Nunca estoy pendiente de
la hora de despertarme. No me preocupa. Por lo general suelo despertar faltando
poco para el almuerzo y aun deambulo un rato más por la sala de mi casa
despejando el malestar del insomnio.
¡Qué puedo decir!
Jamás entendí cómo alguien
puede levantarse todos los días, durante toda su vida, a las cinco de la mañana
solo para trabajar. De locos.
Una vez acepté un empleo
de reemplazo en un centro educativo. Fue la experiencia más amarga de mi vida.
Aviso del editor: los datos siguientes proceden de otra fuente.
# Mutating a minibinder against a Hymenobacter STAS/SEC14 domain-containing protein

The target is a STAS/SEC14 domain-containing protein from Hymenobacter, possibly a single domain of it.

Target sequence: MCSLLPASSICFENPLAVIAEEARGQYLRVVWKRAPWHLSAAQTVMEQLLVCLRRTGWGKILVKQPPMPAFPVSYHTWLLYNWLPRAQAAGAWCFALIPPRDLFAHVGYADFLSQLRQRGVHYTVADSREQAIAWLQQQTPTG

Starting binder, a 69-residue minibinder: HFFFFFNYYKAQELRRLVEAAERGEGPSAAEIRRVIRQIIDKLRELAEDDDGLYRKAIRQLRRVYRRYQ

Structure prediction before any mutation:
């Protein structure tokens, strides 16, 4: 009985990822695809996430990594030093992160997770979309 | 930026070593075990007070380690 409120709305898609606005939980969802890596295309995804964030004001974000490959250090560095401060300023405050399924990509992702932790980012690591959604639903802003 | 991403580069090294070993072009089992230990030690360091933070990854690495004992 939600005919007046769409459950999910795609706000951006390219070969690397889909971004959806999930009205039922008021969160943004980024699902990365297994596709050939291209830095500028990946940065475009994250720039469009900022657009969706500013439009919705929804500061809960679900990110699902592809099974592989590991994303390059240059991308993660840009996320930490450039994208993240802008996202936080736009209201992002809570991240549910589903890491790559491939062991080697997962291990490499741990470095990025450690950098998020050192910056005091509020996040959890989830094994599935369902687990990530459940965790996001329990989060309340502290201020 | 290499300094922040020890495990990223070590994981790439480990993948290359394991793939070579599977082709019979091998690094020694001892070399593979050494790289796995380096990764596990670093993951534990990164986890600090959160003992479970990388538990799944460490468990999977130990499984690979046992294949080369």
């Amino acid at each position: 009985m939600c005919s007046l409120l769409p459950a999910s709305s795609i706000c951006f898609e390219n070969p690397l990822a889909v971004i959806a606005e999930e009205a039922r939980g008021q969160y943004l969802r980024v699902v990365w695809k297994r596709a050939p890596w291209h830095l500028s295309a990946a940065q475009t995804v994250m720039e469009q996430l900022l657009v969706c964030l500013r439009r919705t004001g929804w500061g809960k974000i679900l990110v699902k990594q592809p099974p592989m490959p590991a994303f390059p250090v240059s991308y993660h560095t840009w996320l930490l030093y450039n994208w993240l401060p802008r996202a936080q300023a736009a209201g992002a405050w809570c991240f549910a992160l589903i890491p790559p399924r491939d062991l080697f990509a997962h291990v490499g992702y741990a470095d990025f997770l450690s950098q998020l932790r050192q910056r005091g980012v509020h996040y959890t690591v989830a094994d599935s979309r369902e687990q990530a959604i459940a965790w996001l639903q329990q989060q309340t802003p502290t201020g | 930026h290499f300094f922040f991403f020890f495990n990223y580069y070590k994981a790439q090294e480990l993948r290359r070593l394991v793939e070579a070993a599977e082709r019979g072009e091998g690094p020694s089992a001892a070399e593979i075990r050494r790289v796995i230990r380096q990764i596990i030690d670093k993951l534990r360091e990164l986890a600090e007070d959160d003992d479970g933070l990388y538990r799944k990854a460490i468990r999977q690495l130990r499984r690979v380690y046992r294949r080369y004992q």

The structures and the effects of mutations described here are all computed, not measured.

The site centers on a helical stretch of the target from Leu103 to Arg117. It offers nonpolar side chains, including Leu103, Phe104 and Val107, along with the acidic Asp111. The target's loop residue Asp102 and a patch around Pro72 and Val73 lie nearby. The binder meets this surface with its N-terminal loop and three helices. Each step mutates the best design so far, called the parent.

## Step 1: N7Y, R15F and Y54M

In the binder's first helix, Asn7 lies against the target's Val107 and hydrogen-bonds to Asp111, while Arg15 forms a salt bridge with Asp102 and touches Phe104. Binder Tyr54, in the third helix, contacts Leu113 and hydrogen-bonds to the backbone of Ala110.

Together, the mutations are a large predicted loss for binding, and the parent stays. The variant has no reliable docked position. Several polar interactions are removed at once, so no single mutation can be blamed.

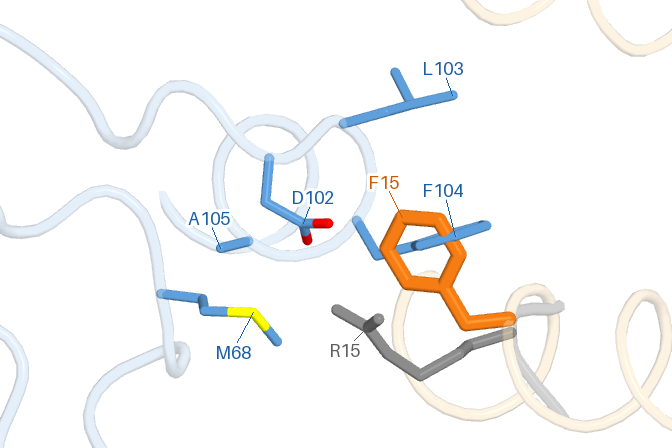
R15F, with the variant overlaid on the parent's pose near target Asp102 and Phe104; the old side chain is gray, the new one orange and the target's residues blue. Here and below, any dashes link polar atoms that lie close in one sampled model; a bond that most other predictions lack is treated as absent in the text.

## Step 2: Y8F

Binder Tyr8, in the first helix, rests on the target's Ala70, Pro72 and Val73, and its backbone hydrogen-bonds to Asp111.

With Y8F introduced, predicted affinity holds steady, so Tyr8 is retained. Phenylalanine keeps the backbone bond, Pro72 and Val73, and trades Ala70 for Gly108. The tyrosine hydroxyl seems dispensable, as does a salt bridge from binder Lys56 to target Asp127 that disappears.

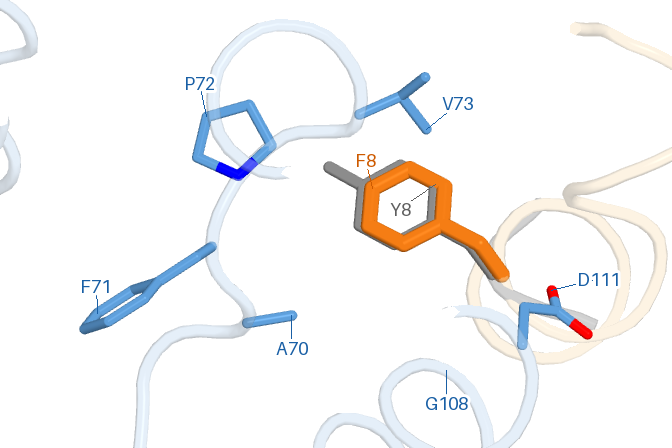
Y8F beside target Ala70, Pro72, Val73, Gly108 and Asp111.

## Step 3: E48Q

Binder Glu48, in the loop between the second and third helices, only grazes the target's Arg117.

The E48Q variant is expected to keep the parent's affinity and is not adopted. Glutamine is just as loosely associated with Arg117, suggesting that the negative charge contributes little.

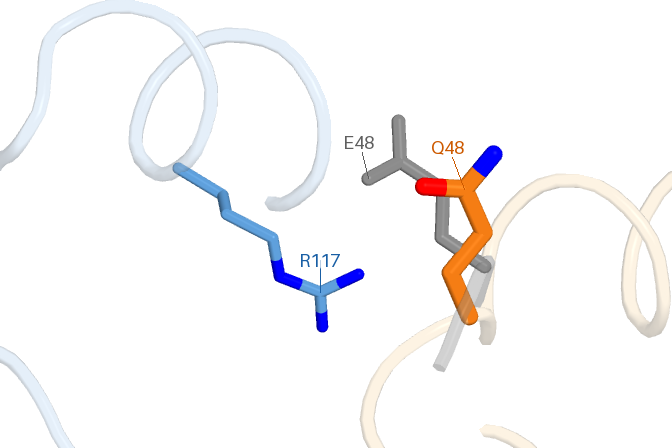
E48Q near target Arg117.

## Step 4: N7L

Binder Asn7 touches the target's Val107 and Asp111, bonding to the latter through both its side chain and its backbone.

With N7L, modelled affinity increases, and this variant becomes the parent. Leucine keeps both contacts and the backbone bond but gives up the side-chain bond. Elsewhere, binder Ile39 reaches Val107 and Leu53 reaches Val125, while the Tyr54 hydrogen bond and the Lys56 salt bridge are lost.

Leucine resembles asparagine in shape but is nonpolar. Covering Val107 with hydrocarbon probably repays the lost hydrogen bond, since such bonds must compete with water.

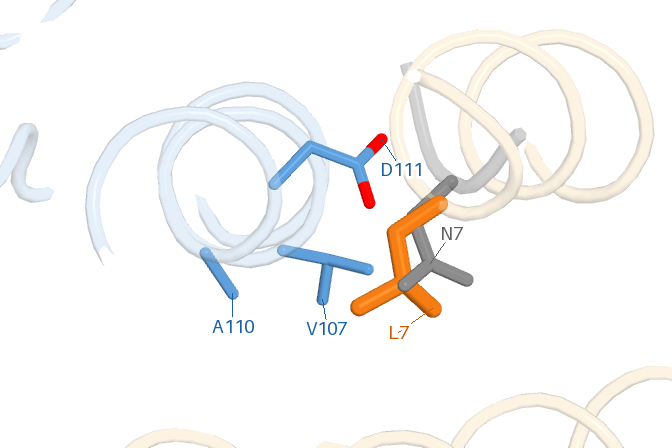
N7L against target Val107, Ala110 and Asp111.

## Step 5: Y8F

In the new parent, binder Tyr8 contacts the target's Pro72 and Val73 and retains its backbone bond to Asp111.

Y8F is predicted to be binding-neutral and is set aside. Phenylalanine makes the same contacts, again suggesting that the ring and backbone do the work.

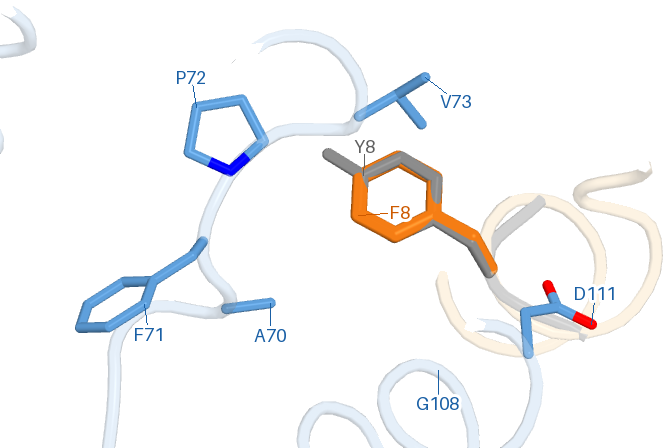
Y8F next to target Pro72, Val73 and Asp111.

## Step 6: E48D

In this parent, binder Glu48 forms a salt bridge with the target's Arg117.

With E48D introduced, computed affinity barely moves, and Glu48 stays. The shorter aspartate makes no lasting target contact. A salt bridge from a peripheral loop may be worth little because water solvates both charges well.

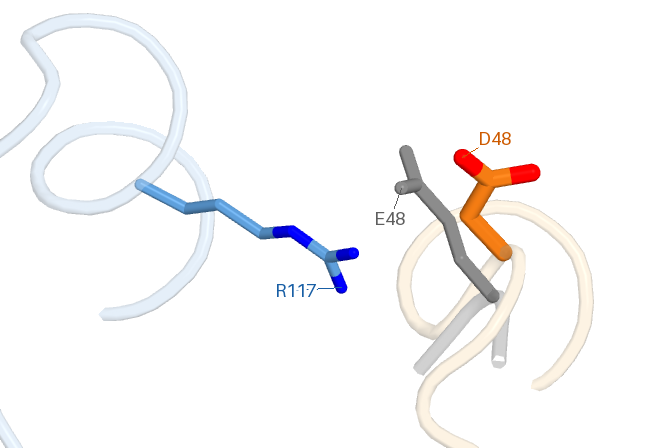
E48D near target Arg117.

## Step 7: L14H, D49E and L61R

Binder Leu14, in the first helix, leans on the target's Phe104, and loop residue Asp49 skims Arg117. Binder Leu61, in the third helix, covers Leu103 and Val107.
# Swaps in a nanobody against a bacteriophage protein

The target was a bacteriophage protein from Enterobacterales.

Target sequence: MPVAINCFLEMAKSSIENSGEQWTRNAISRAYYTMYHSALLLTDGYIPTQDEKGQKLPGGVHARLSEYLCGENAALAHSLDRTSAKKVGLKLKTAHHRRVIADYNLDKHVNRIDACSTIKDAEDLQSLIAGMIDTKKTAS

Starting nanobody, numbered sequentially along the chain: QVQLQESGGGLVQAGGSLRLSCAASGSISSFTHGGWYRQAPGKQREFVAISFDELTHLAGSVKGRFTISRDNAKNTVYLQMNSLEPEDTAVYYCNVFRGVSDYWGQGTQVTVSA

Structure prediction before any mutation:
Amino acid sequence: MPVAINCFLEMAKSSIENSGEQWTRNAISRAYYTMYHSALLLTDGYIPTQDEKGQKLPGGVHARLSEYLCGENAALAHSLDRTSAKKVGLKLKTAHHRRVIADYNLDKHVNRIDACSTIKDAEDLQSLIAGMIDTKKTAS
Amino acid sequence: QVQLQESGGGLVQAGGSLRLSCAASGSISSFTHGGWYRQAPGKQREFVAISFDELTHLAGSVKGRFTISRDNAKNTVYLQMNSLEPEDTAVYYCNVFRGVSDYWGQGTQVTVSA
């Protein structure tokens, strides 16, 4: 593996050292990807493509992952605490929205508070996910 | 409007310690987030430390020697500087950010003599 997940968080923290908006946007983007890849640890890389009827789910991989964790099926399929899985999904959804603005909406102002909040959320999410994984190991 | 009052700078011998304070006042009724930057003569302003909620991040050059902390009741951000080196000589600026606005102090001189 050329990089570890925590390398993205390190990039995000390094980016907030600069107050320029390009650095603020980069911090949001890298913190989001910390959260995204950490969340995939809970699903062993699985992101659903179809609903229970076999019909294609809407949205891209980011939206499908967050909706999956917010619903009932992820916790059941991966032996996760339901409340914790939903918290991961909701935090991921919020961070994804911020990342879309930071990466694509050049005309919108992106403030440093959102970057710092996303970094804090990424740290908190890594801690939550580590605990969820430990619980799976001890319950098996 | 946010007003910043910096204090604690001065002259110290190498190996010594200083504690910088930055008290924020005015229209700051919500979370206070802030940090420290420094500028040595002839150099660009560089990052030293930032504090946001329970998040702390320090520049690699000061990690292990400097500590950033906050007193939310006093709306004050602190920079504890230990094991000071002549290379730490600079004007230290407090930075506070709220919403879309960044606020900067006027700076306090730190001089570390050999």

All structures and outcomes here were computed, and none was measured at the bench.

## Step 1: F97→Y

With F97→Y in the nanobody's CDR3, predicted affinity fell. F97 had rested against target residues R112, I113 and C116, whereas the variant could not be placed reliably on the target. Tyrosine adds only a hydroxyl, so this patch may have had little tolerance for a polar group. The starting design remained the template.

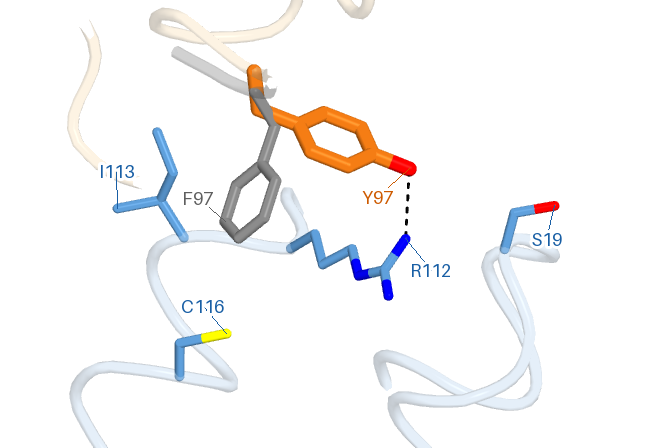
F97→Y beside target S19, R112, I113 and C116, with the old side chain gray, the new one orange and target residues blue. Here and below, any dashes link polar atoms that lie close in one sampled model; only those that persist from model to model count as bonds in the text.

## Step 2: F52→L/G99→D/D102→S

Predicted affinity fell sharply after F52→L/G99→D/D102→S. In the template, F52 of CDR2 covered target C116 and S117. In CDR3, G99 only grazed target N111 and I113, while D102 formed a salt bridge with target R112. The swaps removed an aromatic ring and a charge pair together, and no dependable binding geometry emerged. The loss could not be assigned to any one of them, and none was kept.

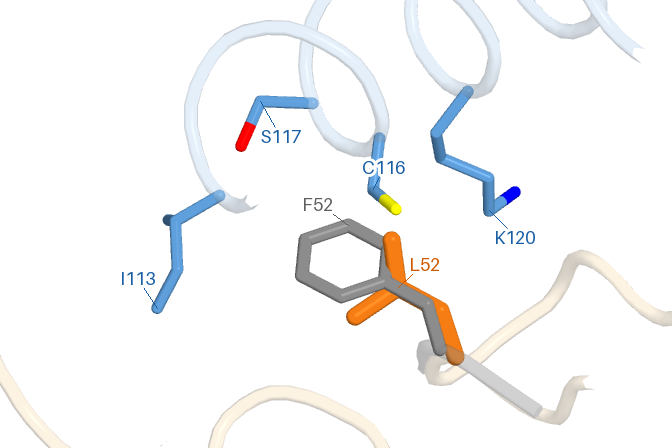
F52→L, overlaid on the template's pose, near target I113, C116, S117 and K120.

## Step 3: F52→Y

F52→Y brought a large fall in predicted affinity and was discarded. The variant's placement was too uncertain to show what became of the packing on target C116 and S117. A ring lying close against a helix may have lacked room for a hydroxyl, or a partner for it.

La institución quedaba a casi dos horas de donde vivía yo. Y todos teníamos que
marcar la tarjeta de entrada a las siete en punto. ¡Una locura!
Al principio me pareció
un reto bastante aceptable. Lógicamente, lo tomé con humor. Ya saben, por
aquello de probar nuevas experiencias y cosas así.
Grave error.
Acostumbrado como estaba
a levantarme hasta entrada la tarde, no calculé bien los estragos que aquel
cambio de hábitos podría hacerle a mi cuerpo y en especial a mi cerebro.
Sobre todo a mi cerebro.
El primer día tu cerebro
se desconcierta, no sabe qué demonios está ocurriendo. Y lo único que se le
ocurre ordenar al cuerpo, casi por instinto, es que no se levante.
Y si eso no da
resultado, entonces sí que estamos en problemas.
Si, a pesar de todo
hacemos el esfuerzo sobrehumano de levantarnos, nuestro cerebro tiene muchos
recursos de los que echar mano: Es imposible abrir los ojos y los pies se
niegan a dar un paso.
Y si logramos arrastrar
nuestra inerte humanidad casi inconsciente hasta el baño, descubrimos que abrir
los ojos nos duele hasta morir, teniendo esa sensación de tener arena en los
ojos.
¿No me creen? Acuéstense
a las dos am y traten de levantarse tan solo tres horas más tarde.
Es la peor
tortura a la que podemos someter nuestro cuerpo.
Por si aquello no fuera
poco, al día siguiente el malestar que se apodera de ti es horrible. No sabes
qué demonios quieres. Te da una crisis de identidad que te mueres. No sabes si
tienes hambre, si tienes sueño -aunque es evidente que tus síntomas son provocados
por la falta de sueño-, si quieres irte o regresar. No sabes si reírte o
empezar a llorar.
Y la idea de estar
acostado, bien arropadito y descansando se te antoja el cielo.
Y te la pasas contando
las horas para llegar a tu cama y echarte a dormir como oso en invierno. Y eso
en tan solo unas pocas horas.
Pero hay quienes son más
optimistas y tratan de consolarnos que el cuerpo se adapta. Eso es cierto. El cuerpo
se adapta hasta a la tortura. Pero eso no implica que dejemos de sufrir las
consecuencias.
Cuando sentimos dolor o
sufrimiento, el cuerpo tiene esa maravillosa capacidad de adaptación que, a
primera vista, puede parecernos que el dolor o el sufrimiento ha cesado o a
disminuido. Error.
No se ustedes, pero yo
no he visto a nadie que tenga o goce de excelente salud despertándose a las 5
de la mañana. Si bien su cuerpo se adaptará a semejante tortura, las huellas
que este martirio dejará en su semblante y en todo su cuerpo serán para siempre,
a menos que cambie sus hábitos.
La gente del campo se
levanta al amanecer. Sí. Pero su hora de acostarse es prácticamente apenas
empieza la noche.
Sacrificar horas de
sueño solo porque no tuviste el suficiente coraje de hacer de tu vida algo que
valiera la pena, no es algo con lo que yo esté de acuerdo. Que hay gente que
vive así.
Pues allá ellos.
A mí me encanta dormir. ¿A
quién no? Y estoy seguro que todos elegirían quedarse en la cama si pudieran
elegir hacerlo. Sé que a nadie le importaría aquello de “a quien madruga, Dios
lo ayuda”. Pues no creo que por mucho madrugar amanezca más temprano.